> Work to complete
How many lines in the records below hold the string "candidate"? Please answer with the number and nothing more.
• • • • • • •
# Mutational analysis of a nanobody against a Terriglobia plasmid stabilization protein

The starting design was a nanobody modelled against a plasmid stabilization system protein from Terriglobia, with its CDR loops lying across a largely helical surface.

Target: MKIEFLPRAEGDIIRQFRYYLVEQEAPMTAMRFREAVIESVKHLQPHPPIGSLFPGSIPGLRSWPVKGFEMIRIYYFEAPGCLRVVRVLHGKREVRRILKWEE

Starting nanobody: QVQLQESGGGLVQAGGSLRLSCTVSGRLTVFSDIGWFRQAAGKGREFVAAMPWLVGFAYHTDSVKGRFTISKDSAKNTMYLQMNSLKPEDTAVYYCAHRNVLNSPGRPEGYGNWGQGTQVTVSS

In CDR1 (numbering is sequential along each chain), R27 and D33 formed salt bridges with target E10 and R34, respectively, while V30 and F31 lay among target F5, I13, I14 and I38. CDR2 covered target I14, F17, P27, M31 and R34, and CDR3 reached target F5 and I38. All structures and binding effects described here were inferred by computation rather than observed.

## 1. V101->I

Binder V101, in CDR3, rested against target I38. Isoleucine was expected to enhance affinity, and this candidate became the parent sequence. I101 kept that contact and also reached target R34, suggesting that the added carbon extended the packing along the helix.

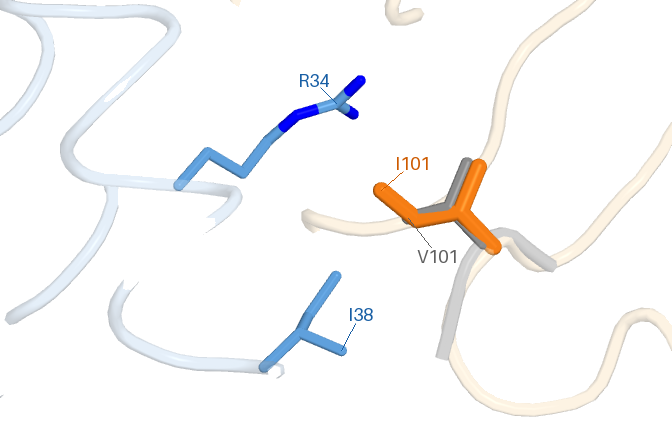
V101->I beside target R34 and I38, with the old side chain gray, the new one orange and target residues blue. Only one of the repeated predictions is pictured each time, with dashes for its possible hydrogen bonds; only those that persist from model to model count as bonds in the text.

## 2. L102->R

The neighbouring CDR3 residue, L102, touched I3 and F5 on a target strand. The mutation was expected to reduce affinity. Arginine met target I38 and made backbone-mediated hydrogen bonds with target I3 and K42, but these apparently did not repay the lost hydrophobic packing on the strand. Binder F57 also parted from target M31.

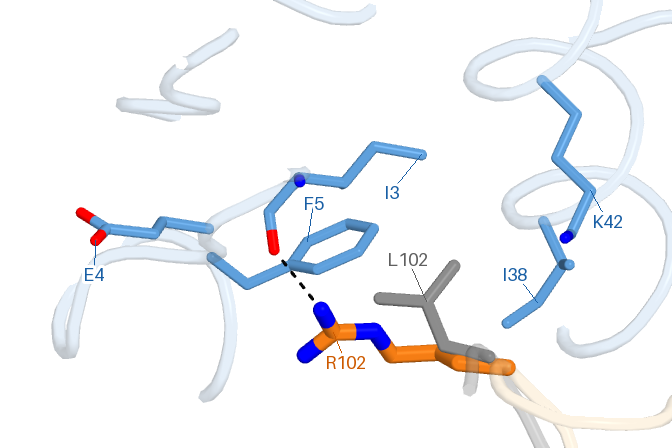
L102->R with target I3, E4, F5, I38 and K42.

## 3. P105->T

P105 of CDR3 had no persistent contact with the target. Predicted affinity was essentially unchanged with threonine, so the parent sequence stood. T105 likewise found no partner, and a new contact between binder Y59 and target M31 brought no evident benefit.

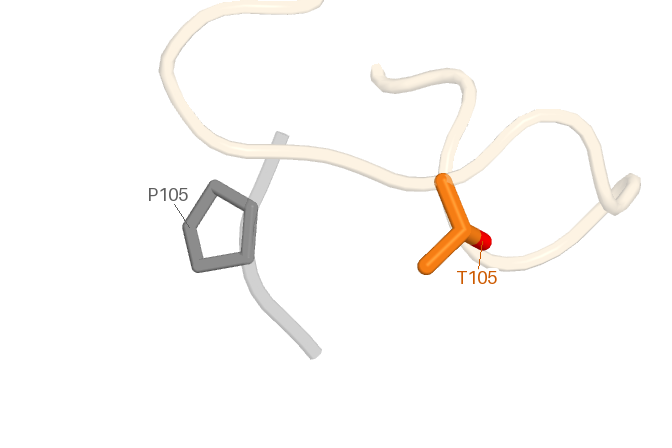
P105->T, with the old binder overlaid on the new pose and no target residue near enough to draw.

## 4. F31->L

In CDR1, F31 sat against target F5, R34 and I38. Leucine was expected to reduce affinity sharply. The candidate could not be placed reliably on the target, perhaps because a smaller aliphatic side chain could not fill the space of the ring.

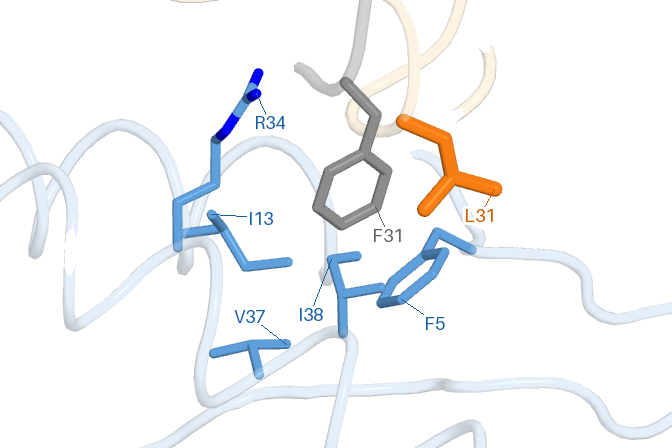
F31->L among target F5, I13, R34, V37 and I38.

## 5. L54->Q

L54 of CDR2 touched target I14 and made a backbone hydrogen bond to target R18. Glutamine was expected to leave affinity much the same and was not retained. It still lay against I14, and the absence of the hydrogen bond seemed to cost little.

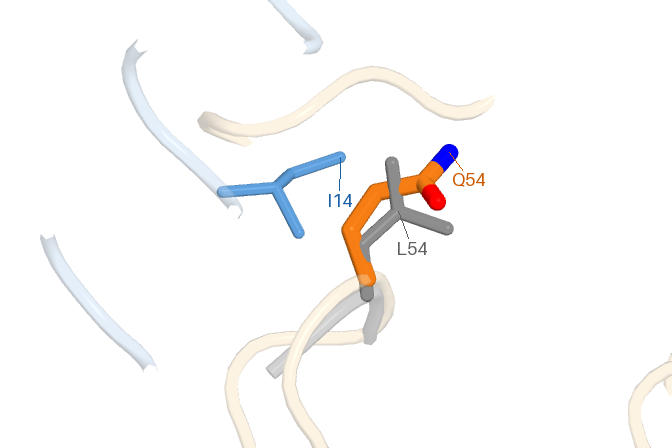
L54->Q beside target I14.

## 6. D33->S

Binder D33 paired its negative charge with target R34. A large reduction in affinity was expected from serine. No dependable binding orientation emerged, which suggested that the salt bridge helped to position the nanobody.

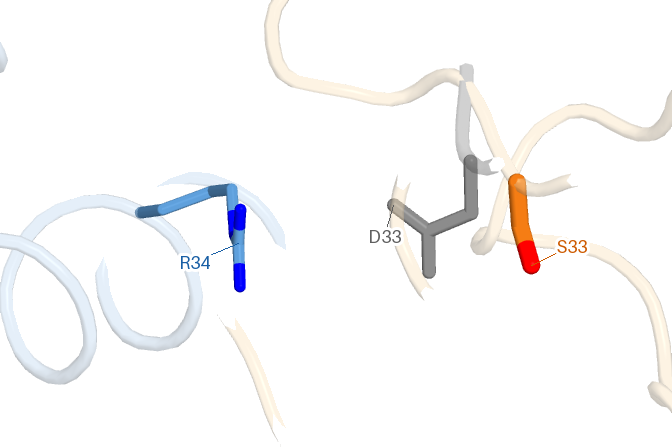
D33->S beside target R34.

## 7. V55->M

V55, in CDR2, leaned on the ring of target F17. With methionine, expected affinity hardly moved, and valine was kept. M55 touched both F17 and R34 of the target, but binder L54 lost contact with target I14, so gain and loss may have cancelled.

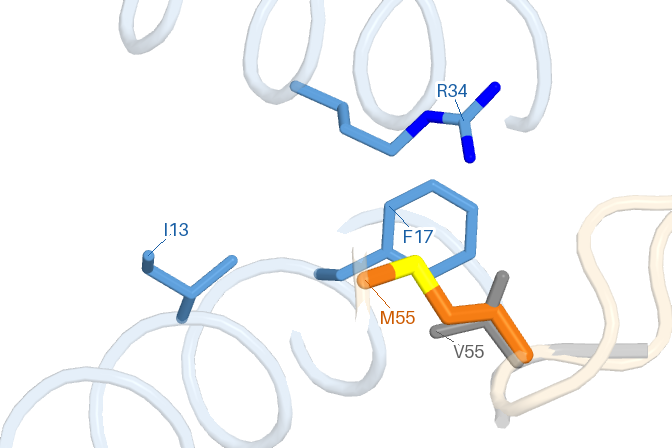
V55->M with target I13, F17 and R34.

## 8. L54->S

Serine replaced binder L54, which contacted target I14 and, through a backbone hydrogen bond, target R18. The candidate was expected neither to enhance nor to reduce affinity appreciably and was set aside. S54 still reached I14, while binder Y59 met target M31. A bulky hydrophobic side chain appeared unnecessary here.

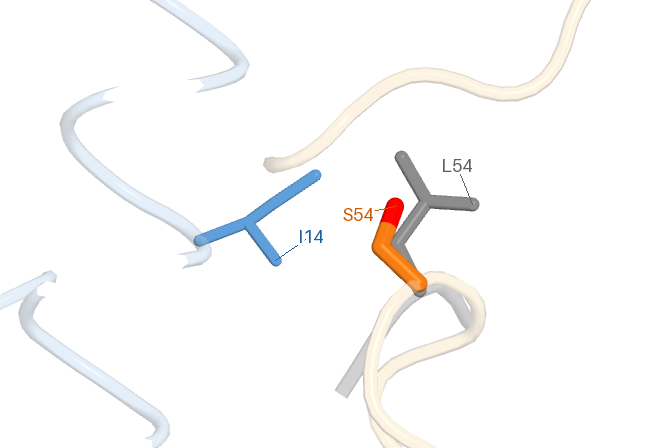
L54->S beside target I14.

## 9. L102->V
• • • • • • •
> Result of this task
3